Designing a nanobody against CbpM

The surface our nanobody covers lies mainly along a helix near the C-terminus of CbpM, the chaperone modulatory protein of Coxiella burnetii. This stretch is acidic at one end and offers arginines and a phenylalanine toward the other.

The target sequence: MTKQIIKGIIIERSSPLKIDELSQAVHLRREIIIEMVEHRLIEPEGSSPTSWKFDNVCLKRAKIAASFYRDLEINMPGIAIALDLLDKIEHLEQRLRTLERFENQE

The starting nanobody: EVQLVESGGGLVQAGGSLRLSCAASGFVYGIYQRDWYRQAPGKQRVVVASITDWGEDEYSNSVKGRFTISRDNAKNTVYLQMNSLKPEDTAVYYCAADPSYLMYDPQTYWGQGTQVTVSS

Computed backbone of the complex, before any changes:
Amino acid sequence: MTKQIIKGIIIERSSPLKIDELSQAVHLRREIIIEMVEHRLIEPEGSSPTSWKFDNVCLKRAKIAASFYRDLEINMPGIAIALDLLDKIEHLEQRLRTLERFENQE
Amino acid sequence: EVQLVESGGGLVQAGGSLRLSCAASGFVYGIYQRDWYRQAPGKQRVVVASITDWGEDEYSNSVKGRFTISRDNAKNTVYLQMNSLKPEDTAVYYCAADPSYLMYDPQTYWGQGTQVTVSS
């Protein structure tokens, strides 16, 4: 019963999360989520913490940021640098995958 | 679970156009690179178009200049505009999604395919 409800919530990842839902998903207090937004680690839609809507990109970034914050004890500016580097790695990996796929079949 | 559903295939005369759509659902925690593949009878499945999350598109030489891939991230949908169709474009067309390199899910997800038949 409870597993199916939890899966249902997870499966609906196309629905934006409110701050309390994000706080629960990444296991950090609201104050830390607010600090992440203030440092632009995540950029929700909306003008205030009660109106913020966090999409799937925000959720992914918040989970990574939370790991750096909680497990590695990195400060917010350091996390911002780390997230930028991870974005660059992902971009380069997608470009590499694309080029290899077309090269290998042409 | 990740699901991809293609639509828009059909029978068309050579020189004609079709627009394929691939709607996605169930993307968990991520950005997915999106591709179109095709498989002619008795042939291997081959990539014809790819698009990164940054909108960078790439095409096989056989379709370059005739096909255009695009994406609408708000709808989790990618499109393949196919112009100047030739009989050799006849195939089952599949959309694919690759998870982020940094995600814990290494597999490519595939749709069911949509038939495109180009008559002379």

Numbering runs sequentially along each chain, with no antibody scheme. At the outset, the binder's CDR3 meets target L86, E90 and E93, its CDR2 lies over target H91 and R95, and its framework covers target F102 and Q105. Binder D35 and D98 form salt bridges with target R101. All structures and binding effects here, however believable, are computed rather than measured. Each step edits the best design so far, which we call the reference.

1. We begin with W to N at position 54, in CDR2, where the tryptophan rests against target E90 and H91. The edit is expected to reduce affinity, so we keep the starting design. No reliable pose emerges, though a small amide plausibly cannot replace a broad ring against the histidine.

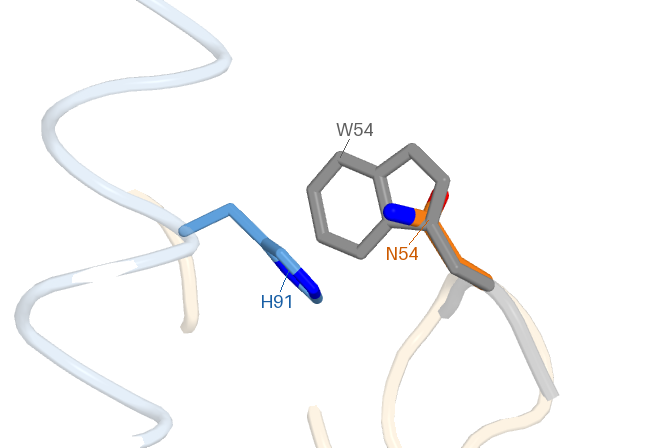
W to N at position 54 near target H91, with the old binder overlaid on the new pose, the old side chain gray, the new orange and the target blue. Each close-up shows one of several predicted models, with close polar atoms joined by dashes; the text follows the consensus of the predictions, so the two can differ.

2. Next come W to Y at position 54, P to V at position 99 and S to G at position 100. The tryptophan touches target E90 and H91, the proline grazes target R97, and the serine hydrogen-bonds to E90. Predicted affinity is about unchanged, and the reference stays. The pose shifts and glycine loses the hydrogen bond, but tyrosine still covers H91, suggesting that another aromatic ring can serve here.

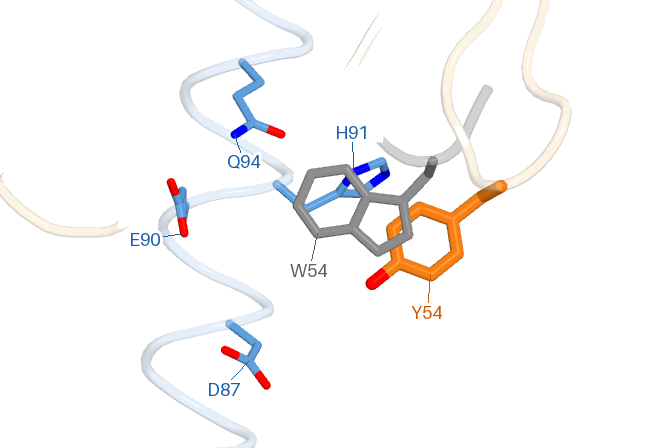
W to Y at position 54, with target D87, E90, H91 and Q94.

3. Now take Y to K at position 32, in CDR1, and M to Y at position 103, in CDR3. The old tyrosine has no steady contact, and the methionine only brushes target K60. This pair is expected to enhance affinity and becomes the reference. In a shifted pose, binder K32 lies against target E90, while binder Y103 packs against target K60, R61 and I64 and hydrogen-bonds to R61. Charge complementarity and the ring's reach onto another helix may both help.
━━━━━━━━━━━━━━━━
> _DIRECTIONS_: In the copy, include no pictures; transcribe every record above verbatim.

> _ANSWER TO THE PROBLEM_:
Designing a nanobody against CbpM

The surface our nanobody covers lies mainly along a helix near the C-terminus of CbpM, the chaperone modulatory protein of Coxiella burnetii. This stretch is acidic at one end and offers arginines and a phenylalanine toward the other.

The target sequence: MTKQIIKGIIIERSSPLKIDELSQAVHLRREIIIEMVEHRLIEPEGSSPTSWKFDNVCLKRAKIAASFYRDLEINMPGIAIALDLLDKIEHLEQRLRTLERFENQE

The starting nanobody: EVQLVESGGGLVQAGGSLRLSCAASGFVYGIYQRDWYRQAPGKQRVVVASITDWGEDEYSNSVKGRFTISRDNAKNTVYLQMNSLKPEDTAVYYCAADPSYLMYDPQTYWGQGTQVTVSS

Computed backbone of the complex, before any changes:
Amino acid sequence: MTKQIIKGIIIERSSPLKIDELSQAVHLRREIIIEMVEHRLIEPEGSSPTSWKFDNVCLKRAKIAASFYRDLEINMPGIAIALDLLDKIEHLEQRLRTLERFENQE
Amino acid sequence: EVQLVESGGGLVQAGGSLRLSCAASGFVYGIYQRDWYRQAPGKQRVVVASITDWGEDEYSNSVKGRFTISRDNAKNTVYLQMNSLKPEDTAVYYCAADPSYLMYDPQTYWGQGTQVTVSS
């Protein structure tokens, strides 16, 4: 019963999360989520913490940021640098995958 | 679970156009690179178009200049505009999604395919 409800919530990842839902998903207090937004680690839609809507990109970034914050004890500016580097790695990996796929079949 | 559903295939005369759509659902925690593949009878499945999350598109030489891939991230949908169709474009067309390199899910997800038949 409870597993199916939890899966249902997870499966609906196309629905934006409110701050309390994000706080629960990444296991950090609201104050830390607010600090992440203030440092632009995540950029929700909306003008205030009660109106913020966090999409799937925000959720992914918040989970990574939370790991750096909680497990590695990195400060917010350091996390911002780390997230930028991870974005660059992902971009380069997608470009590499694309080029290899077309090269290998042409 | 990740699901991809293609639509828009059909029978068309050579020189004609079709627009394929691939709607996605169930993307968990991520950005997915999106591709179109095709498989002619008795042939291997081959990539014809790819698009990164940054909108960078790439095409096989056989379709370059005739096909255009695009994406609408708000709808989790990618499109393949196919112009100047030739009989050799006849195939089952599949959309694919690759998870982020940094995600814990290494597999490519595939749709069911949509038939495109180009008559002379």

Numbering runs sequentially along each chain, with no antibody scheme. At the outset, the binder's CDR3 meets target L86, E90 and E93, its CDR2 lies over target H91 and R95, and its framework covers target F102 and Q105. Binder D35 and D98 form salt bridges with target R101. All structures and binding effects here, however believable, are computed rather than measured. Each step edits the best design so far, which we call the reference.

1. We begin with W to N at position 54, in CDR2, where the tryptophan rests against target E90 and H91. The edit is expected to reduce affinity, so we keep the starting design. No reliable pose emerges, though a small amide plausibly cannot replace a broad ring against the histidine.

W to N at position 54 near target H91, with the old binder overlaid on the new pose, the old side chain gray, the new orange and the target blue. Each close-up shows one of several predicted models, with close polar atoms joined by dashes; the text follows the consensus of the predictions, so the two can differ.

2. Next come W to Y at position 54, P to V at position 99 and S to G at position 100. The tryptophan touches target E90 and H91, the proline grazes target R97, and the serine hydrogen-bonds to E90. Predicted affinity is about unchanged, and the reference stays. The pose shifts and glycine loses the hydrogen bond, but tyrosine still covers H91, suggesting that another aromatic ring can serve here.

W to Y at position 54, with target D87, E90, H91 and Q94.

3. Now take Y to K at position 32, in CDR1, and M to Y at position 103, in CDR3. The old tyrosine has no steady contact, and the methionine only brushes target K60. This pair is expected to enhance affinity and becomes the reference. In a shifted pose, binder K32 lies against target E90, while binder Y103 packs against target K60, R61 and I64 and hydrogen-bonds to R61. Charge complementarity and the ring's reach onto another helix may both help.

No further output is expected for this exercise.